* _WHAT TO WORK ON_
The data below should be transcribed in full, with no picture included.

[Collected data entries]
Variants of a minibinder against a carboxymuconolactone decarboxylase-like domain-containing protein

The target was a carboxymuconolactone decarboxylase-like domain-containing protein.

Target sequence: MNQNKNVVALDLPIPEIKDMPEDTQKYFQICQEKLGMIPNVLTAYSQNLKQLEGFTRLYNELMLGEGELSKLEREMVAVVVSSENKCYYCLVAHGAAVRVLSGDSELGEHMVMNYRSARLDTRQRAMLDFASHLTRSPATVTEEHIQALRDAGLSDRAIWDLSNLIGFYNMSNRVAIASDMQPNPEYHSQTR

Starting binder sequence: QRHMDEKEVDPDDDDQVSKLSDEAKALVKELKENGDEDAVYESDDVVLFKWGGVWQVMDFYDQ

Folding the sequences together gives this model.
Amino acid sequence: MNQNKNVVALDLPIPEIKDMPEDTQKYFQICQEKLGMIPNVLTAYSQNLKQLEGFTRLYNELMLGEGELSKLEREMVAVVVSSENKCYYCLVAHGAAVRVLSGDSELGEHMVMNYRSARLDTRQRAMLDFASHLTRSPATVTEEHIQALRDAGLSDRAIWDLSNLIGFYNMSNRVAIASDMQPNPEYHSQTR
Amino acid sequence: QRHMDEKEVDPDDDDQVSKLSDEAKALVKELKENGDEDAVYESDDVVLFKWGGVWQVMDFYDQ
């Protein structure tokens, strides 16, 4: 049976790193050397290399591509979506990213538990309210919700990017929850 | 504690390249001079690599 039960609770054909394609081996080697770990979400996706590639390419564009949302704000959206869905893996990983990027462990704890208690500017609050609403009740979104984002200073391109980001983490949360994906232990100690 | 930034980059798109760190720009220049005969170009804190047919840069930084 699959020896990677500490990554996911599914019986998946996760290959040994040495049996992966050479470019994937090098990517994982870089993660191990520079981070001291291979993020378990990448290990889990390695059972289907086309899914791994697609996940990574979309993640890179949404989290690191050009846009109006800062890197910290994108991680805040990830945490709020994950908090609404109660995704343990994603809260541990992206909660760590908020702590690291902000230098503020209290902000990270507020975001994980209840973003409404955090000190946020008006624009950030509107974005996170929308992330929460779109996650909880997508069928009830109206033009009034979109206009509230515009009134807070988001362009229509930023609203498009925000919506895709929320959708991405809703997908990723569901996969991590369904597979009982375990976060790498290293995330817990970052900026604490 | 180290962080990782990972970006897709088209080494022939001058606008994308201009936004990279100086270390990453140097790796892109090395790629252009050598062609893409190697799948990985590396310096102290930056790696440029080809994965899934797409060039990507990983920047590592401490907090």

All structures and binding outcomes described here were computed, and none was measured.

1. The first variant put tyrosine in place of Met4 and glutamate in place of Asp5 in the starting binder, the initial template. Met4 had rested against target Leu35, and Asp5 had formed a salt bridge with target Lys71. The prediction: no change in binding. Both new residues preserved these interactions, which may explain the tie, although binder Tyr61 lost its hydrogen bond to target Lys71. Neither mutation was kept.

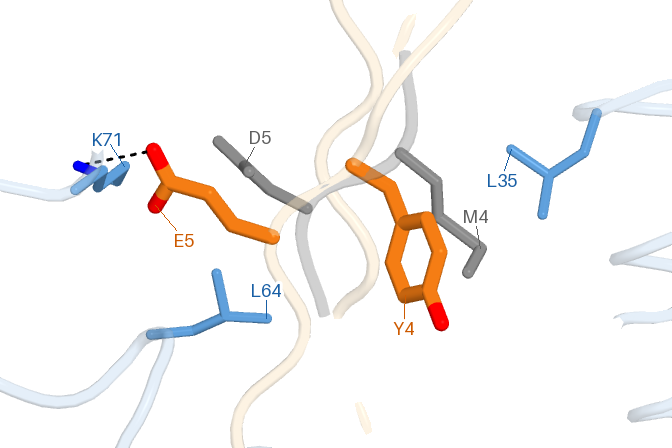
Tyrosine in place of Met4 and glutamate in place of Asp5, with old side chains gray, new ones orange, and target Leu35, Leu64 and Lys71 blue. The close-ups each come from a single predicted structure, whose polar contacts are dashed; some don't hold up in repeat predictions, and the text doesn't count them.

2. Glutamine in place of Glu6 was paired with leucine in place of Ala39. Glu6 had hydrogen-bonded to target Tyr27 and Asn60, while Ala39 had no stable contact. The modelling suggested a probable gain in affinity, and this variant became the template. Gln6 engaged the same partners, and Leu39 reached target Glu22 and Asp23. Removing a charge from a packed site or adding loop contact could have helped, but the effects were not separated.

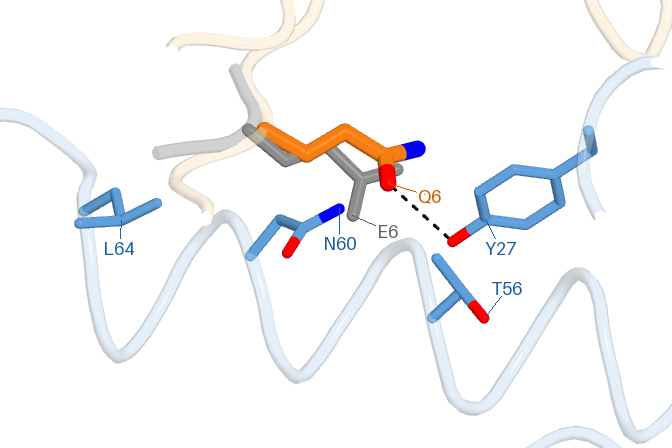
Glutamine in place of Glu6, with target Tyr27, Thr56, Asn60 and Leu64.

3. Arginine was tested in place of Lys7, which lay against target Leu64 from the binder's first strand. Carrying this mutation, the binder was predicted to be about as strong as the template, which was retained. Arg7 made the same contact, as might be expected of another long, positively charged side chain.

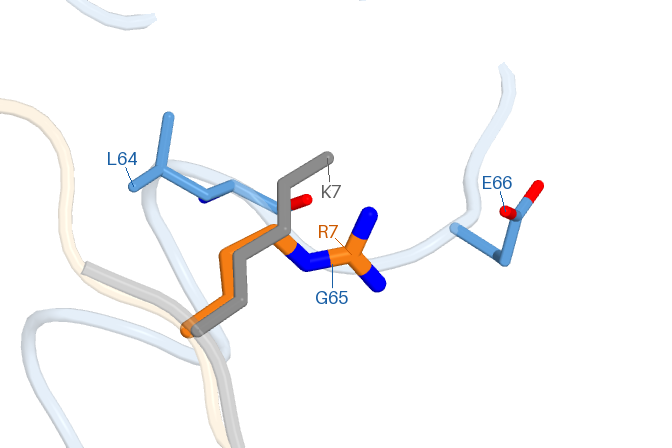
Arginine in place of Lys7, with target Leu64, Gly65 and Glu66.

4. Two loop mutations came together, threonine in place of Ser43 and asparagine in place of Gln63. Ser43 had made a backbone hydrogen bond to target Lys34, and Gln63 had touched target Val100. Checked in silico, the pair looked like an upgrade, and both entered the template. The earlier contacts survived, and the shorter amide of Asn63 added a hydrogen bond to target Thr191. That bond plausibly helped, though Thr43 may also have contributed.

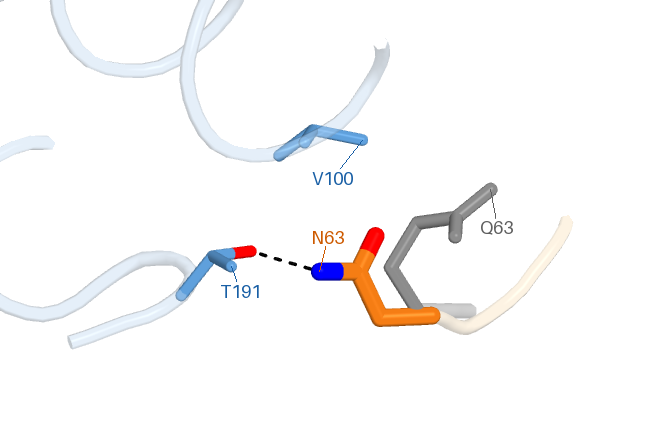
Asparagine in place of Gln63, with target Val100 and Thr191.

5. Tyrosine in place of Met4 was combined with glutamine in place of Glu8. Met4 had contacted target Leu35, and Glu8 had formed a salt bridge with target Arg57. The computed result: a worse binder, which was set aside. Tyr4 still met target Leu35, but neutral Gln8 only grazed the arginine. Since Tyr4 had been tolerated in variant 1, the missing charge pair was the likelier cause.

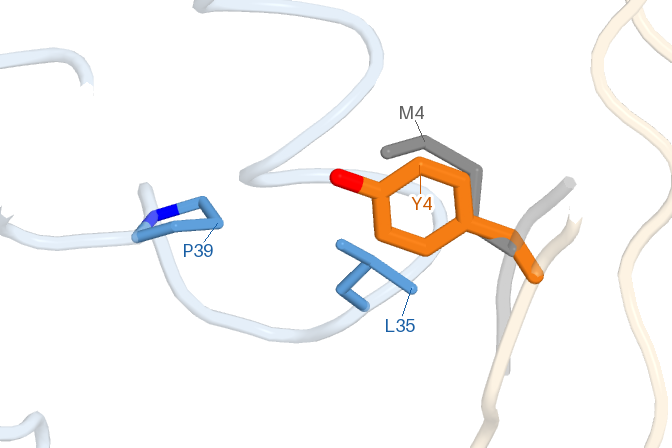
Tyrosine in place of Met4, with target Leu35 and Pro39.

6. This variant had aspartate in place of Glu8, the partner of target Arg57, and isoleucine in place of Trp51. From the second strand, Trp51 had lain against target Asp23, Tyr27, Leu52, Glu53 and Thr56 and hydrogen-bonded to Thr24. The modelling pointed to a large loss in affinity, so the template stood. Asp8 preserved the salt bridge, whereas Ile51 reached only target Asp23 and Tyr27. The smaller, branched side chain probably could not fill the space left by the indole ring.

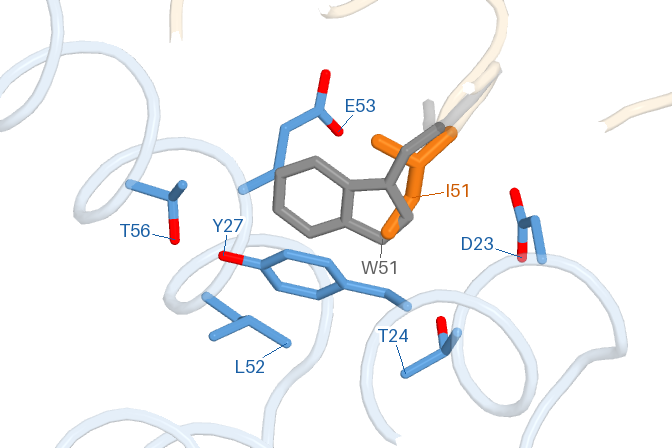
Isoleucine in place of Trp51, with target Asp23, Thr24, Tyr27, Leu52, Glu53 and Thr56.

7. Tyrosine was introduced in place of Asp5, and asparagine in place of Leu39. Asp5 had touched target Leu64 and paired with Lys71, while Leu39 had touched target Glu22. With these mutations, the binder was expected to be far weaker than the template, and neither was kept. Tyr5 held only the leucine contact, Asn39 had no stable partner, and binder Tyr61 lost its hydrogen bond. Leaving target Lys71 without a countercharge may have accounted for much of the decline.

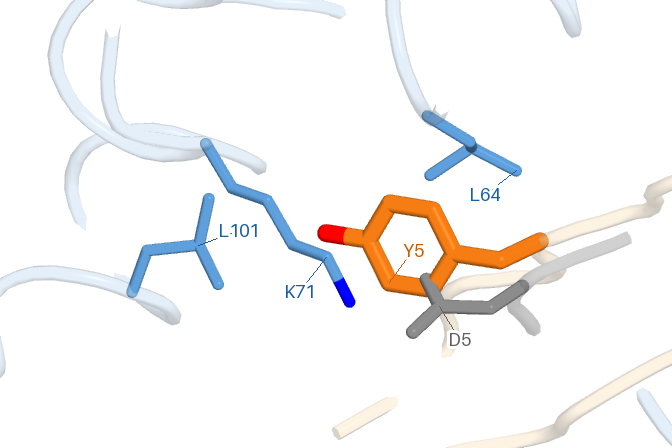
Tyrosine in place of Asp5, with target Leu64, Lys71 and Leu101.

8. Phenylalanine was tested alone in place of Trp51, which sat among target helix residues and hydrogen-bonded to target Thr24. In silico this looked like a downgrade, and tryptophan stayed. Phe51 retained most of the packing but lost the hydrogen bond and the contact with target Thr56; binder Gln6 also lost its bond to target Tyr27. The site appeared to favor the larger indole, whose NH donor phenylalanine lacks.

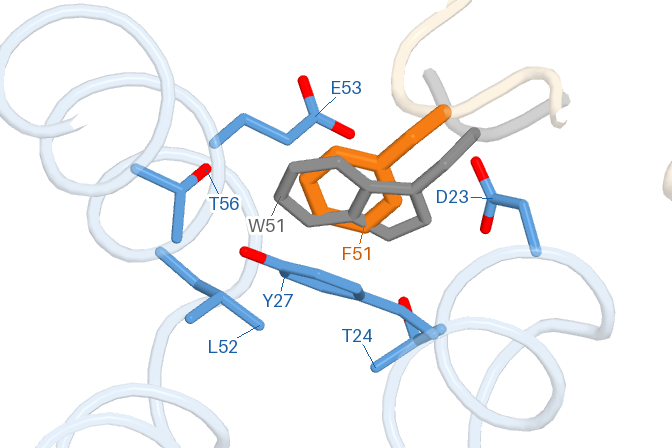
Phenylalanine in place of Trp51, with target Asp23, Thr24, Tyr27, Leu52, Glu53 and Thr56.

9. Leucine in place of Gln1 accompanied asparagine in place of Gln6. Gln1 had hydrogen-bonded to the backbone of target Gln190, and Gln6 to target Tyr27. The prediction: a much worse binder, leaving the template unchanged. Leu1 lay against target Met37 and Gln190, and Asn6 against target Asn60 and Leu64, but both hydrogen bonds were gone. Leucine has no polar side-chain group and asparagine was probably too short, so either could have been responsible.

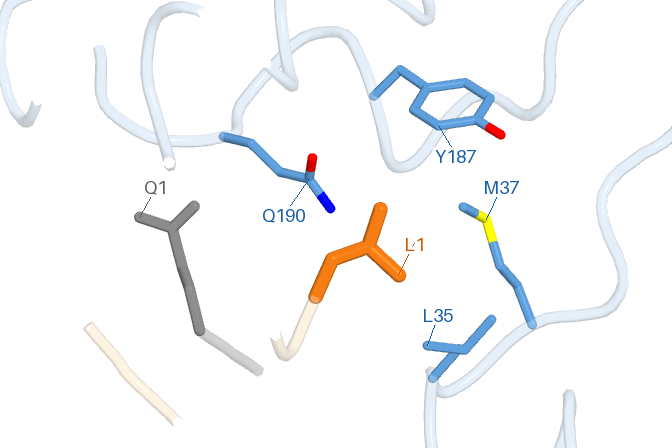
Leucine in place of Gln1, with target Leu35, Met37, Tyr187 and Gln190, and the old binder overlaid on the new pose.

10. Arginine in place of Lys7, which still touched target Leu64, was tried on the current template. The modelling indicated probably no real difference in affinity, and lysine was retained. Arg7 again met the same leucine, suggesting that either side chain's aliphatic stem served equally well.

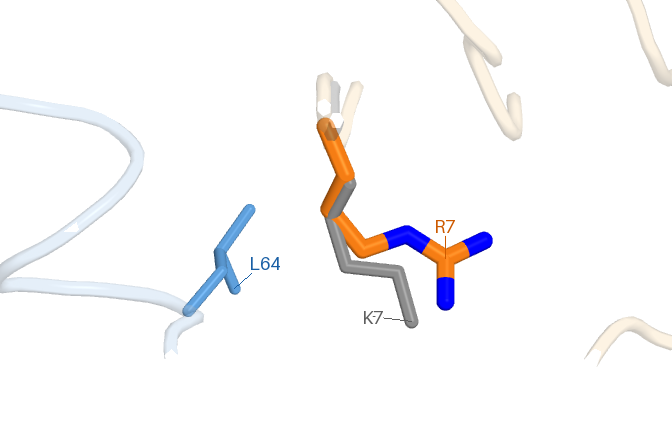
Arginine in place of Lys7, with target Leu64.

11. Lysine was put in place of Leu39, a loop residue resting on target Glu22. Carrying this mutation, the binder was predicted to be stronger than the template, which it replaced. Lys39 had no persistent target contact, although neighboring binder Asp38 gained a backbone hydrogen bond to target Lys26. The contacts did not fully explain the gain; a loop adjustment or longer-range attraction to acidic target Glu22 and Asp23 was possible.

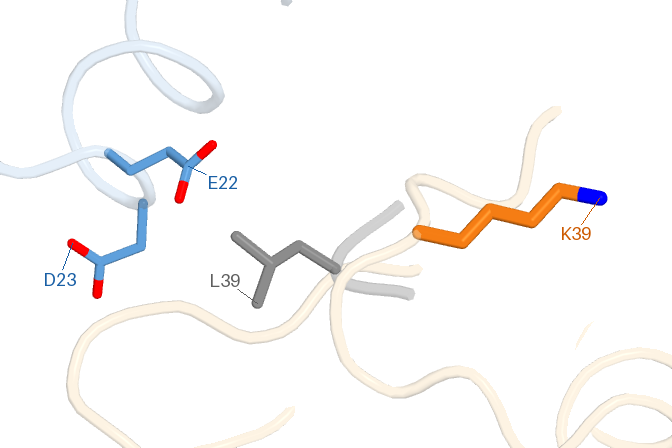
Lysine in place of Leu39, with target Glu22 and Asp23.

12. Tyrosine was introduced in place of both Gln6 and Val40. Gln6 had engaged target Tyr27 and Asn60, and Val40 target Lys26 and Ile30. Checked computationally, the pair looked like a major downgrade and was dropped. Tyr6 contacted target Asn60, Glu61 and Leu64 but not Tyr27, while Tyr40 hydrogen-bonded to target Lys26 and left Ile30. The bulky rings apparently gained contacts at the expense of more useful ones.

* _COMPLETED EXERCISE_
Variants of a minibinder against a carboxymuconolactone decarboxylase-like domain-containing protein

The target was a carboxymuconolactone decarboxylase-like domain-containing protein.

Target sequence: MNQNKNVVALDLPIPEIKDMPEDTQKYFQICQEKLGMIPNVLTAYSQNLKQLEGFTRLYNELMLGEGELSKLEREMVAVVVSSENKCYYCLVAHGAAVRVLSGDSELGEHMVMNYRSARLDTRQRAMLDFASHLTRSPATVTEEHIQALRDAGLSDRAIWDLSNLIGFYNMSNRVAIASDMQPNPEYHSQTR

Starting binder sequence: QRHMDEKEVDPDDDDQVSKLSDEAKALVKELKENGDEDAVYESDDVVLFKWGGVWQVMDFYDQ

Folding the sequences together gives this model.
Amino acid sequence: MNQNKNVVALDLPIPEIKDMPEDTQKYFQICQEKLGMIPNVLTAYSQNLKQLEGFTRLYNELMLGEGELSKLEREMVAVVVSSENKCYYCLVAHGAAVRVLSGDSELGEHMVMNYRSARLDTRQRAMLDFASHLTRSPATVTEEHIQALRDAGLSDRAIWDLSNLIGFYNMSNRVAIASDMQPNPEYHSQTR
Amino acid sequence: QRHMDEKEVDPDDDDQVSKLSDEAKALVKELKENGDEDAVYESDDVVLFKWGGVWQVMDFYDQ
């Protein structure tokens, strides 16, 4: 049976790193050397290399591509979506990213538990309210919700990017929850 | 504690390249001079690599 039960609770054909394609081996080697770990979400996706590639390419564009949302704000959206869905893996990983990027462990704890208690500017609050609403009740979104984002200073391109980001983490949360994906232990100690 | 930034980059798109760190720009220049005969170009804190047919840069930084 699959020896990677500490990554996911599914019986998946996760290959040994040495049996992966050479470019994937090098990517994982870089993660191990520079981070001291291979993020378990990448290990889990390695059972289907086309899914791994697609996940990574979309993640890179949404989290690191050009846009109006800062890197910290994108991680805040990830945490709020994950908090609404109660995704343990994603809260541990992206909660760590908020702590690291902000230098503020209290902000990270507020975001994980209840973003409404955090000190946020008006624009950030509107974005996170929308992330929460779109996650909880997508069928009830109206033009009034979109206009509230515009009134807070988001362009229509930023609203498009925000919506895709929320959708991405809703997908990723569901996969991590369904597979009982375990976060790498290293995330817990970052900026604490 | 180290962080990782990972970006897709088209080494022939001058606008994308201009936004990279100086270390990453140097790796892109090395790629252009050598062609893409190697799948990985590396310096102290930056790696440029080809994965899934797409060039990507990983920047590592401490907090």

All structures and binding outcomes described here were computed, and none was measured.

1. The first variant put tyrosine in place of Met4 and glutamate in place of Asp5 in the starting binder, the initial template. Met4 had rested against target Leu35, and Asp5 had formed a salt bridge with target Lys71. The prediction: no change in binding. Both new residues preserved these interactions, which may explain the tie, although binder Tyr61 lost its hydrogen bond to target Lys71. Neither mutation was kept.

Tyrosine in place of Met4 and glutamate in place of Asp5, with old side chains gray, new ones orange, and target Leu35, Leu64 and Lys71 blue. The close-ups each come from a single predicted structure, whose polar contacts are dashed; some don't hold up in repeat predictions, and the text doesn't count them.

2. Glutamine in place of Glu6 was paired with leucine in place of Ala39. Glu6 had hydrogen-bonded to target Tyr27 and Asn60, while Ala39 had no stable contact. The modelling suggested a probable gain in affinity, and this variant became the template. Gln6 engaged the same partners, and Leu39 reached target Glu22 and Asp23. Removing a charge from a packed site or adding loop contact could have helped, but the effects were not separated.

Glutamine in place of Glu6, with target Tyr27, Thr56, Asn60 and Leu64.

3. Arginine was tested in place of Lys7, which lay against target Leu64 from the binder's first strand. Carrying this mutation, the binder was predicted to be about as strong as the template, which was retained. Arg7 made the same contact, as might be expected of another long, positively charged side chain.

Arginine in place of Lys7, with target Leu64, Gly65 and Glu66.

4. Two loop mutations came together, threonine in place of Ser43 and asparagine in place of Gln63. Ser43 had made a backbone hydrogen bond to target Lys34, and Gln63 had touched target Val100. Checked in silico, the pair looked like an upgrade, and both entered the template. The earlier contacts survived, and the shorter amide of Asn63 added a hydrogen bond to target Thr191. That bond plausibly helped, though Thr43 may also have contributed.

Asparagine in place of Gln63, with target Val100 and Thr191.

5. Tyrosine in place of Met4 was combined with glutamine in place of Glu8. Met4 had contacted target Leu35, and Glu8 had formed a salt bridge with target Arg57. The computed result: a worse binder, which was set aside. Tyr4 still met target Leu35, but neutral Gln8 only grazed the arginine. Since Tyr4 had been tolerated in variant 1, the missing charge pair was the likelier cause.

Tyrosine in place of Met4, with target Leu35 and Pro39.

6. This variant had aspartate in place of Glu8, the partner of target Arg57, and isoleucine in place of Trp51. From the second strand, Trp51 had lain against target Asp23, Tyr27, Leu52, Glu53 and Thr56 and hydrogen-bonded to Thr24. The modelling pointed to a large loss in affinity, so the template stood. Asp8 preserved the salt bridge, whereas Ile51 reached only target Asp23 and Tyr27. The smaller, branched side chain probably could not fill the space left by the indole ring.

Isoleucine in place of Trp51, with target Asp23, Thr24, Tyr27, Leu52, Glu53 and Thr56.

7. Tyrosine was introduced in place of Asp5, and asparagine in place of Leu39. Asp5 had touched target Leu64 and paired with Lys71, while Leu39 had touched target Glu22. With these mutations, the binder was expected to be far weaker than the template, and neither was kept. Tyr5 held only the leucine contact, Asn39 had no stable partner, and binder Tyr61 lost its hydrogen bond. Leaving target Lys71 without a countercharge may have accounted for much of the decline.

Tyrosine in place of Asp5, with target Leu64, Lys71 and Leu101.

8. Phenylalanine was tested alone in place of Trp51, which sat among target helix residues and hydrogen-bonded to target Thr24. In silico this looked like a downgrade, and tryptophan stayed. Phe51 retained most of the packing but lost the hydrogen bond and the contact with target Thr56; binder Gln6 also lost its bond to target Tyr27. The site appeared to favor the larger indole, whose NH donor phenylalanine lacks.

Phenylalanine in place of Trp51, with target Asp23, Thr24, Tyr27, Leu52, Glu53 and Thr56.

9. Leucine in place of Gln1 accompanied asparagine in place of Gln6. Gln1 had hydrogen-bonded to the backbone of target Gln190, and Gln6 to target Tyr27. The prediction: a much worse binder, leaving the template unchanged. Leu1 lay against target Met37 and Gln190, and Asn6 against target Asn60 and Leu64, but both hydrogen bonds were gone. Leucine has no polar side-chain group and asparagine was probably too short, so either could have been responsible.

Leucine in place of Gln1, with target Leu35, Met37, Tyr187 and Gln190, and the old binder overlaid on the new pose.

10. Arginine in place of Lys7, which still touched target Leu64, was tried on the current template. The modelling indicated probably no real difference in affinity, and lysine was retained. Arg7 again met the same leucine, suggesting that either side chain's aliphatic stem served equally well.

Arginine in place of Lys7, with target Leu64.

11. Lysine was put in place of Leu39, a loop residue resting on target Glu22. Carrying this mutation, the binder was predicted to be stronger than the template, which it replaced. Lys39 had no persistent target contact, although neighboring binder Asp38 gained a backbone hydrogen bond to target Lys26. The contacts did not fully explain the gain; a loop adjustment or longer-range attraction to acidic target Glu22 and Asp23 was possible.

Lysine in place of Leu39, with target Glu22 and Asp23.

12. Tyrosine was introduced in place of both Gln6 and Val40. Gln6 had engaged target Tyr27 and Asn60, and Val40 target Lys26 and Ile30. Checked computationally, the pair looked like a major downgrade and was dropped. Tyr6 contacted target Asn60, Glu61 and Leu64 but not Tyr27, while Tyr40 hydrogen-bonded to target Lys26 and left Ile30. The bulky rings apparently gained contacts at the expense of more useful ones.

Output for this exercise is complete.